The Growth of Self-Awareness: A Need for Identity
As children enter their teenage years, a number of circumstances occur that cause them to reevaluate their definitions of self. The first is a series of major physical changes attributable to the onset of puberty. Erikson (1963) maintained that as a result of pubertal changes "all samenesses and continuities relied on earlier are more or less questioned again". In other words, because the transitions of early adolescence are so rapid and so dramatic, children must, in a sense, reacquaint themselves with their own bodies.
A second major change at adolescence is the change in social roles and expectations; the adolescent is no longer expected or allowed to behave like a child and now must make serious plans for the future as an adult. As but one example of these changed social expectations, frivolous or unrealistic career goals are no longer seen as appropriate by adults, and the adolescent is encouraged to think seriously about future work roles.
Finally, as mentioned earlier, adolescents can reason in abstract terms, and are now able to analyze themselves, to stand back and assess themselves as others see them. In fact, Erikson (1963) believes that although the major concern of children is with what they feel they are, the concern shifts during adolescence; teenagers become concerned with what they appear to be in the eyes of other people.

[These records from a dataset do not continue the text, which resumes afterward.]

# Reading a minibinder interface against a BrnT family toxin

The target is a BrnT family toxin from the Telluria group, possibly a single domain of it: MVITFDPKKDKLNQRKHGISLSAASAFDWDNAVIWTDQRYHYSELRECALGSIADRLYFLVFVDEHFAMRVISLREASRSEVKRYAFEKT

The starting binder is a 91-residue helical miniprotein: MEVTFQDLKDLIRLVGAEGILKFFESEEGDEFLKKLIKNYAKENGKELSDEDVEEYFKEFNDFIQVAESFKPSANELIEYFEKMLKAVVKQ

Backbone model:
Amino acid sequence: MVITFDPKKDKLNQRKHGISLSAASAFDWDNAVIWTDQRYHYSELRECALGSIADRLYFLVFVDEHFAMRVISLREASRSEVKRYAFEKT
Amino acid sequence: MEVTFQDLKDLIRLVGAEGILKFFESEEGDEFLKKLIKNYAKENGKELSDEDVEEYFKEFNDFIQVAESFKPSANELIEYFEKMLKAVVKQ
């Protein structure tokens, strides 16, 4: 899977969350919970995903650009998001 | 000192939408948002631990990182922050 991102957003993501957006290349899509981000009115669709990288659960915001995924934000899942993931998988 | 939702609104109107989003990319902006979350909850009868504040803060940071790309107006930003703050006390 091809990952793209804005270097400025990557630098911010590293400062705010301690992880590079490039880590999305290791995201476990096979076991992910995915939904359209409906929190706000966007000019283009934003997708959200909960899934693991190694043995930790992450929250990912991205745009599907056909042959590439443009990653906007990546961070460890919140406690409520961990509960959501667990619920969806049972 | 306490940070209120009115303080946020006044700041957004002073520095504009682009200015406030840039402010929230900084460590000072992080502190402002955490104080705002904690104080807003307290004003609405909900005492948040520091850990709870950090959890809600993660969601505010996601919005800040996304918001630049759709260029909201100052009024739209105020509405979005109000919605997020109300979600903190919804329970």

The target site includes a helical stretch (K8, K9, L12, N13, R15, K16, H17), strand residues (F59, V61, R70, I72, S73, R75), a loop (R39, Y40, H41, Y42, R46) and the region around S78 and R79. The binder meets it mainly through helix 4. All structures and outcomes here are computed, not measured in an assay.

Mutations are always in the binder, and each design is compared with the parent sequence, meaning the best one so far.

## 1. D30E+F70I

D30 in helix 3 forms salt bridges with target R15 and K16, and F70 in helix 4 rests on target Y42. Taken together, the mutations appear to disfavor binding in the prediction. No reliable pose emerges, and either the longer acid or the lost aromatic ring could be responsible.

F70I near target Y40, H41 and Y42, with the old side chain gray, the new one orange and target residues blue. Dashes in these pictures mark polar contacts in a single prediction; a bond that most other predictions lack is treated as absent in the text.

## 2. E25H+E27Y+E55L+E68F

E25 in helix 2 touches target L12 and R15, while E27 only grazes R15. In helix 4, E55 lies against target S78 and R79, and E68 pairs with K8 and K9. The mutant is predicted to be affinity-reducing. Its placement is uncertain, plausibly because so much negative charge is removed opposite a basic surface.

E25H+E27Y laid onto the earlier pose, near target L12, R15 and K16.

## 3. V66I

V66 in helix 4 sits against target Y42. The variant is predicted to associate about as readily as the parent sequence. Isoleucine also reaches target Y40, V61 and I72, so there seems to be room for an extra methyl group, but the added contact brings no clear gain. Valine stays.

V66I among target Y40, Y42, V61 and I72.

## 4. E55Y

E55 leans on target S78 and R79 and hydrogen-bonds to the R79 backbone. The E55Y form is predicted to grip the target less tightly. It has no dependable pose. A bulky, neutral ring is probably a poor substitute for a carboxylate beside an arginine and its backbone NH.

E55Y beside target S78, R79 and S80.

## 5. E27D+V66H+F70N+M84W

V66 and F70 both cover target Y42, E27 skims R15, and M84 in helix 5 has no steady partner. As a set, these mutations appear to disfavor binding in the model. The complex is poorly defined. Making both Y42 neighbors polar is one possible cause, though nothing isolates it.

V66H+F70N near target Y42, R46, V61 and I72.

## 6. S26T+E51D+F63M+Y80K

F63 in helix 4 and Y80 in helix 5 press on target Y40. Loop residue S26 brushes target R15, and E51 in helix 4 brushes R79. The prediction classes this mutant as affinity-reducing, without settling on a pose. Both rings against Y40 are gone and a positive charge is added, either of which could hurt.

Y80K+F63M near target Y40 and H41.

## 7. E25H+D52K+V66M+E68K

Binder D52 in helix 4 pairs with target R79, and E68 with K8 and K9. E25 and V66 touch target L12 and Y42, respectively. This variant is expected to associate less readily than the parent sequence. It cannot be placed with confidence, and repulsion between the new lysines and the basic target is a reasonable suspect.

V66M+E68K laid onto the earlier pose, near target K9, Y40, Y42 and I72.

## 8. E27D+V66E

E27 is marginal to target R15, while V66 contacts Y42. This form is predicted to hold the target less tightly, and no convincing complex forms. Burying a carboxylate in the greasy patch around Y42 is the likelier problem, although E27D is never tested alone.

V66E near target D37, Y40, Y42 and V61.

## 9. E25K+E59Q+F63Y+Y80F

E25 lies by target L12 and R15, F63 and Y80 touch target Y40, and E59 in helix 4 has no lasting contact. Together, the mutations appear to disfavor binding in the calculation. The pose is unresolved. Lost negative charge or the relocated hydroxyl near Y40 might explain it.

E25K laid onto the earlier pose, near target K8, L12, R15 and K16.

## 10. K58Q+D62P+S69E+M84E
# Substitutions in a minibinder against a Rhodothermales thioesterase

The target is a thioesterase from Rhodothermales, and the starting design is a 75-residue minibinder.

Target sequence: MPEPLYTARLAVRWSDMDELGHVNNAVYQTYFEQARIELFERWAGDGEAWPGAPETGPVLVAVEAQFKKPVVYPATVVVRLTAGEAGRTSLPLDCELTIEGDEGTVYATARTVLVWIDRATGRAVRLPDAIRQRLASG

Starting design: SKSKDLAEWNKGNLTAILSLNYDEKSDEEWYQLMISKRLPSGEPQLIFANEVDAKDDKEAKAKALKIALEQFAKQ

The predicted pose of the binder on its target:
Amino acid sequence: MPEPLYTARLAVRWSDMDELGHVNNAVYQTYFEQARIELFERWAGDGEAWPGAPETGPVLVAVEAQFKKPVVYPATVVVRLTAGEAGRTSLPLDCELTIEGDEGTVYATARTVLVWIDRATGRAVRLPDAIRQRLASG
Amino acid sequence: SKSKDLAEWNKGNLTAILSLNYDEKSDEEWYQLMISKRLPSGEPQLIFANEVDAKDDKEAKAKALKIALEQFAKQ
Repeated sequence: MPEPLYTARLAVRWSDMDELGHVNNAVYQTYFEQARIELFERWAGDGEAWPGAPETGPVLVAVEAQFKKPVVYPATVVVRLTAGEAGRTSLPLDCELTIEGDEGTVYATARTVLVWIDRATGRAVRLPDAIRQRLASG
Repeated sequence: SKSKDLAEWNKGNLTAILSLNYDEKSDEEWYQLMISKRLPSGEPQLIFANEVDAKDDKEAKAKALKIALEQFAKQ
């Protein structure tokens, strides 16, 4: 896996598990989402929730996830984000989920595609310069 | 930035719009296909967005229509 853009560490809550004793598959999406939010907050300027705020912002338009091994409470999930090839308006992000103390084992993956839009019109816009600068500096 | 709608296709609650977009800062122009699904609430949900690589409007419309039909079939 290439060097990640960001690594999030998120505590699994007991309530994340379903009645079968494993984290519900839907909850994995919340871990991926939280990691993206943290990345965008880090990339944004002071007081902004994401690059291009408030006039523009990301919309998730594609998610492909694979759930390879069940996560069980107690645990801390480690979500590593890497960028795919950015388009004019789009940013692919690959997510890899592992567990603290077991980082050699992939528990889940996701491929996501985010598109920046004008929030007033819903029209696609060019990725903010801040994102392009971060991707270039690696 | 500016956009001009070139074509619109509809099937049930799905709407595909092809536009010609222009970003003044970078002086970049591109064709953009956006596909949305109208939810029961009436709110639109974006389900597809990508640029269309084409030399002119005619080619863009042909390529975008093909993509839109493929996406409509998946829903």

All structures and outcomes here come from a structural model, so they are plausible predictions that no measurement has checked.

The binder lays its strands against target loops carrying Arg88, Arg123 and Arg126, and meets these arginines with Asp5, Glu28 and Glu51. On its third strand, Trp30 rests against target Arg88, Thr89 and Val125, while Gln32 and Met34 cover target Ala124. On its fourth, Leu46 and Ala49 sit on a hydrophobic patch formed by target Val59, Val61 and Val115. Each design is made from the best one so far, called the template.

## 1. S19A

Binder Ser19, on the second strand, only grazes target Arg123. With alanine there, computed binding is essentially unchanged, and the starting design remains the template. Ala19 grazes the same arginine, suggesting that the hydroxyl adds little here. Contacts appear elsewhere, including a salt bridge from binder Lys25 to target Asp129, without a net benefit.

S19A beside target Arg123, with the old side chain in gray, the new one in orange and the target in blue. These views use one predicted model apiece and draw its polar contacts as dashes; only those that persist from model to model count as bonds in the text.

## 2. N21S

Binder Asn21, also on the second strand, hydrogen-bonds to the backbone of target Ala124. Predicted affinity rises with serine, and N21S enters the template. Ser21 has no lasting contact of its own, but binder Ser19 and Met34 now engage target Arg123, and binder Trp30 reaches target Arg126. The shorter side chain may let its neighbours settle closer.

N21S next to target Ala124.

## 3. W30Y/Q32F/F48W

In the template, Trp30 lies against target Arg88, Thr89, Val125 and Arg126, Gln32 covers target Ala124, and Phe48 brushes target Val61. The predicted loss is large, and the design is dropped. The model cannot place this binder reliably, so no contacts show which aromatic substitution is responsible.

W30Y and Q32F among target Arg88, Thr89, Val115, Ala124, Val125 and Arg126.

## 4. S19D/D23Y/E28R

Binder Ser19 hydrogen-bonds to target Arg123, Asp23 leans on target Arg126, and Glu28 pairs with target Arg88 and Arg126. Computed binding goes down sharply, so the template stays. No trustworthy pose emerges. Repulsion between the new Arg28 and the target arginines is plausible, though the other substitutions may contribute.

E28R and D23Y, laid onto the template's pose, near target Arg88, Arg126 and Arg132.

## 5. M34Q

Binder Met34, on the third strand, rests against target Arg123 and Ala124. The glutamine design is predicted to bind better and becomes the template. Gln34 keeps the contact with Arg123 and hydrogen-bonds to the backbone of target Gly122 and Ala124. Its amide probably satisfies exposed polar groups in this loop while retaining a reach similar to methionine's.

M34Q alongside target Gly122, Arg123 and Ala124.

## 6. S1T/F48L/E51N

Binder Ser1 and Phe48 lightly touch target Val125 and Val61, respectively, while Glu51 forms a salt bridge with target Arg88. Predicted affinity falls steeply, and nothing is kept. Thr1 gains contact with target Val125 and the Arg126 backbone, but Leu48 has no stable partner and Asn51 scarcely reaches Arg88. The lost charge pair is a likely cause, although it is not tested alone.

Physical changes, changed social roles and expectations, and the intellectual changes related to formal reasoning all combine to challenge the adolescent to integrate past, present, and future in such a way as to establish a stable and consistent sense of self. This is the crisis of identity. A stable identity will not be established quickly, however, and it is during the period of adolescence that there is a slow trial-and-error process of identity resolution. Teenagers test themselves in a variety of ways as they seek deeper levels of self-awareness. They tryout different jobs, different classes at school, different relationships. Quite often it is through relationships that adolescents come to understand themselves. Erikson noted, for example, that when adolescents fall in love, it is not entirely a sexual matter, but may also be an attempt to understand the self by seeing the self reflected in the loving eyes of another person.
When we speak of adolescent play, we should try to think of it in the context of the adolescent's attempts at identity resolution. While Erikson did not directly address the issue of play during the teen-age years, his conceptualization of ego development explains much about the play of adolescence. Adolescent play, as we shall see, is both a reflection of and an effort to satisfy the adolescent's need for identity.